Israel-IS helped get the book published. The group’s CEO, Nimrod Palmach, had gone to the Gaza border on Oct. 7 to rescue civilians before being called up for reserve duty.

The book is already available in English and Hebrew, and he said the Spanish version was going on sale on Oct. 9. Editions in Chinese, French and Portuguese are soon to follow.

It took a while for Amazon to carry the book, though. In July, Jewish Insider reported that Amazon had rejected the book, saying it was “in violation of content guidelines.” After media inquiries, Amazon reversed its decision.

An Amazon engineer, Sasha Troufanov, is among the hostages held by Hamas in Gaza, taken from his parents’ home in Kibbutz Nir Oz. His father was murdered. Amazon has not spoken about Troufanov, with an anonymous employee last November telling the New York Post that the company feels talking about him would be detrimental, and a Globes article in June backed up that account.

In May, Palestinian Islamic Jihad released a video of Troufanov.

Israel’s Foreign Ministry and Ministry of Diaspora Affairs are purchasing large number of copies to distribute to government officials worldwide, including an effort to distribute 500 copies to government officials in China.

The Israeli embassy in Australia gave copies of the book to those who attended their Oct. 7 commemoration, with numerous copies going to government officials. On Oct. 8, Senate Opposition Leader Simon Birmingham introduced a motion to mark the Oct. 7 anniversary, citing the mattress atrocity in his speech on the Senate floor.

Next month, Penzel is scheduled to speak to the British Parliament, at a time when Britain’s new government is pulling away from Israel.

Cheryl Dorchinsky, founding director of the Atlanta Israel Coalition, said the book also goes into the concepts of survivor guilt, and anger with God. “The book answers a lot of those questions from the conversations.”

While Israel has been screening a documentary of raw footage from Oct. 7, mainly with footage filmed by Hamas, that has been in closed-door sessions around the world, often with government officials or media figures, with none of the footage allowed beyond the room. Penzel noted the book brings the reality and extent of the atrocities to everyone.

Countering denial

With the atrocity denial currently going on among anti-Israel activists, he said, “imagine what we will be facing in 50 years, 100 years.”

At George Washington University, someone approached him saying they did not support what happened on Oct. 7, but felt Israel had pre-meditated it to give Israel a pretext to commit genocide in Gaza. Penzel wondered, if a country is immoral enough to perpetrate a genocide, “why would they care about any justification?”

There have also been online reviews of the book that engage in Oct. 7 denial.

Penzel said that he has attended pro-Hamas rallies, holding an Israeli flag and the book, “interviewing people to hear what they had to say.” He said some denied the atrocities of Oct. 7, others supported it, while others “simply did not know what happened.”

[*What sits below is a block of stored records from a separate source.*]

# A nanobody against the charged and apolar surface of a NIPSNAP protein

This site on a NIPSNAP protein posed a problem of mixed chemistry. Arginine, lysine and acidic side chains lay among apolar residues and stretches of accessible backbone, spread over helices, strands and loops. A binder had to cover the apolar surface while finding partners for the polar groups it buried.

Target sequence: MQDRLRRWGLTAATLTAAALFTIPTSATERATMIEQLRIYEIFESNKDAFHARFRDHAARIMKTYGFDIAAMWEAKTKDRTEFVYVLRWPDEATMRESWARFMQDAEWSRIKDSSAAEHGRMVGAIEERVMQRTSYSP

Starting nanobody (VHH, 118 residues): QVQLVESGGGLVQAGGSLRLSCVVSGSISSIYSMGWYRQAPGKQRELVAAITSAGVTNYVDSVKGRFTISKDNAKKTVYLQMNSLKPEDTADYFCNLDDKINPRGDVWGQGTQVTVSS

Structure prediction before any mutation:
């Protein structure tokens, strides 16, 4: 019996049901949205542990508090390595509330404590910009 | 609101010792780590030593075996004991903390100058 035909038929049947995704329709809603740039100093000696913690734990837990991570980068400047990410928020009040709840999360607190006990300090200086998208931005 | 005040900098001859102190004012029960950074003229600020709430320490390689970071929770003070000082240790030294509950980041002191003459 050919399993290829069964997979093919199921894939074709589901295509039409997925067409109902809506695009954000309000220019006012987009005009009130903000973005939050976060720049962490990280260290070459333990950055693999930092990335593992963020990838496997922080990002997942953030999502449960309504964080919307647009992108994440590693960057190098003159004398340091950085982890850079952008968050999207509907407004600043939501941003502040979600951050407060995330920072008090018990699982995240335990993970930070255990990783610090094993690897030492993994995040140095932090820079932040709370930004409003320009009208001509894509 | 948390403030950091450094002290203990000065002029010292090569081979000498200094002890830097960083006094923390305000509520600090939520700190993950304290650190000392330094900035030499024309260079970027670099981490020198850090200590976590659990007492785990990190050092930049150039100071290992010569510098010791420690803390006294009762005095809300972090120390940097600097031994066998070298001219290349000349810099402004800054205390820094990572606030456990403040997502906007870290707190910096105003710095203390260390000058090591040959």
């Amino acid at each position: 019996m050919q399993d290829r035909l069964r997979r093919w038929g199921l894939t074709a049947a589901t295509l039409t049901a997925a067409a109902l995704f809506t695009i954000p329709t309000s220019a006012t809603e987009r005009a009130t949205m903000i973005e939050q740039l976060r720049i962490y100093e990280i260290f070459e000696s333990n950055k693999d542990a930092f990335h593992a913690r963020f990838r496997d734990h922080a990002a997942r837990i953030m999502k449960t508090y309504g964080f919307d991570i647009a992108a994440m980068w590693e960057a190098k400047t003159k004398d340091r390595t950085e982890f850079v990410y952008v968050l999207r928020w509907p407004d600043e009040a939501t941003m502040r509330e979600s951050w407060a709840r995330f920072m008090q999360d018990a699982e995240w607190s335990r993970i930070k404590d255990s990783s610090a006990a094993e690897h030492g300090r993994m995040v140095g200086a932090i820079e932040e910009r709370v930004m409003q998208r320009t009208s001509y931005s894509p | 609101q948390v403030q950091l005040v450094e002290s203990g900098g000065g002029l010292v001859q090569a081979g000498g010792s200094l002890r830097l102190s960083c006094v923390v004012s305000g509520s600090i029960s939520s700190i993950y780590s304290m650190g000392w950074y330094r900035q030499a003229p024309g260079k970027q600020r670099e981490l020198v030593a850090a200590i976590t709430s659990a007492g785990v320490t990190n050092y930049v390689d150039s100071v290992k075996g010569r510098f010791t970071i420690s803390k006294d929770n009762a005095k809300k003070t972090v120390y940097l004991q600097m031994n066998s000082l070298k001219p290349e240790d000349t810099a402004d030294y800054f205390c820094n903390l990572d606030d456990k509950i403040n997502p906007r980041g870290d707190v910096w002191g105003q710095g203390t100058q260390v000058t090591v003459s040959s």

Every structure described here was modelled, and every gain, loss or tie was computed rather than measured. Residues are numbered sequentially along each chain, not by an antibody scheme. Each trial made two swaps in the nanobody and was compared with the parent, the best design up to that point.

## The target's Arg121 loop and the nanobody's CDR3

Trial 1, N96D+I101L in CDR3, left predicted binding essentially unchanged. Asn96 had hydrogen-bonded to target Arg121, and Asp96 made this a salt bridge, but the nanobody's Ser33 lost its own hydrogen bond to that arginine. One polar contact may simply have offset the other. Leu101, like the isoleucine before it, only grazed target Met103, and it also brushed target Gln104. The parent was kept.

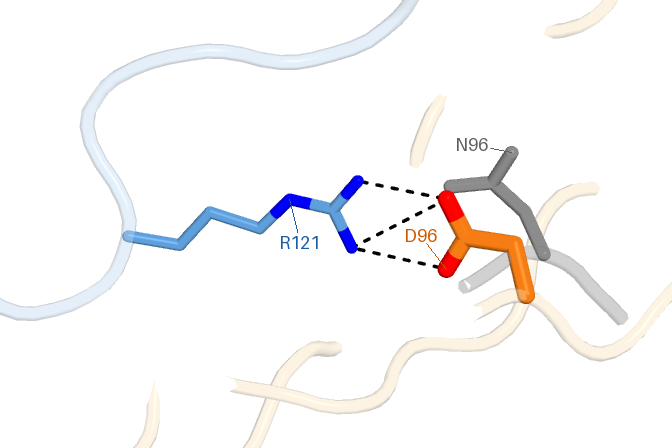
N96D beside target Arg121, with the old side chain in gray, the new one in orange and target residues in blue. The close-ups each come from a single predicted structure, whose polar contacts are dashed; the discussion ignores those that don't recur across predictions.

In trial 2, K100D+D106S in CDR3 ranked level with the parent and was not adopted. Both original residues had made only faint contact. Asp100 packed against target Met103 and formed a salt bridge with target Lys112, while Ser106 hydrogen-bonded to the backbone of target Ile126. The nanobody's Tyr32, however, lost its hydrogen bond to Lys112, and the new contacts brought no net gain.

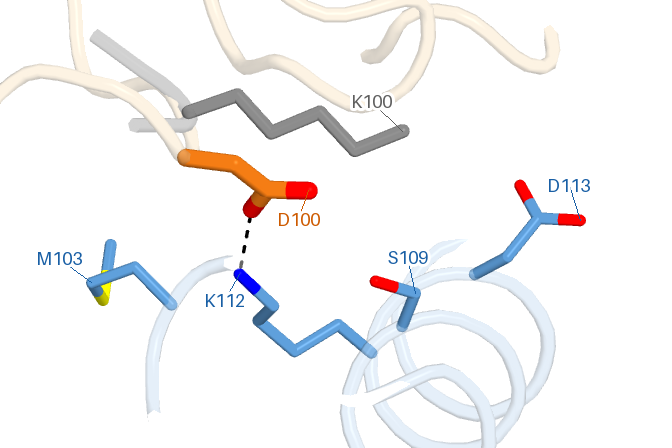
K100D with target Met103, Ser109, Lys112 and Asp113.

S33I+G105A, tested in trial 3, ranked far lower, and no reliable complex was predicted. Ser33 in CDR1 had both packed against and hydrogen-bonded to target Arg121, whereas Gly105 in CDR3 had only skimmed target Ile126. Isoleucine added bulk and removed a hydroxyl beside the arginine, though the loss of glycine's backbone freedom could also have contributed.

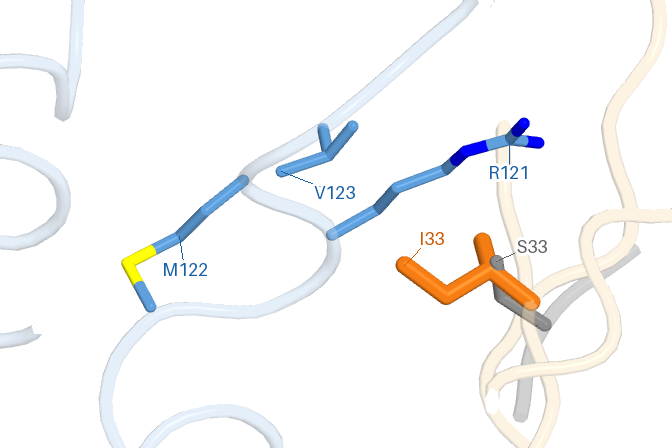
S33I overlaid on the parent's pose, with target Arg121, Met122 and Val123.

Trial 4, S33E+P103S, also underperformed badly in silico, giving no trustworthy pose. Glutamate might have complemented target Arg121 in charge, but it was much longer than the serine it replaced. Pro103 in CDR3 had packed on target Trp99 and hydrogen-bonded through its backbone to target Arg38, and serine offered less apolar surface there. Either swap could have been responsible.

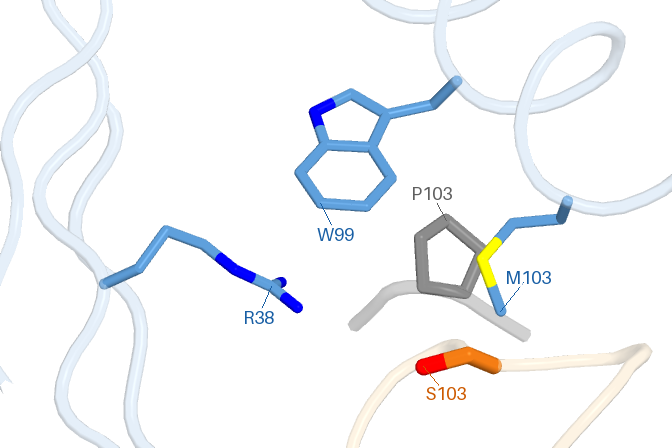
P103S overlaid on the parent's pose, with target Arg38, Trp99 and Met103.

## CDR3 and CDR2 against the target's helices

He has been asked to do a book on the hostages who were liberated, but he said getting this book out was “just the beginning.” The important and more challenging part is getting people exposed to the testimonies. “That is all I care about,” he said. “Once one reads the book, they can’t just ignore it.”

He wants the testimonies to be spread “as much as possible,” out of the belief that “we owe it to the victims,” and it also shows “the basic legitimacy of Israel’s right to fight for its self defense.”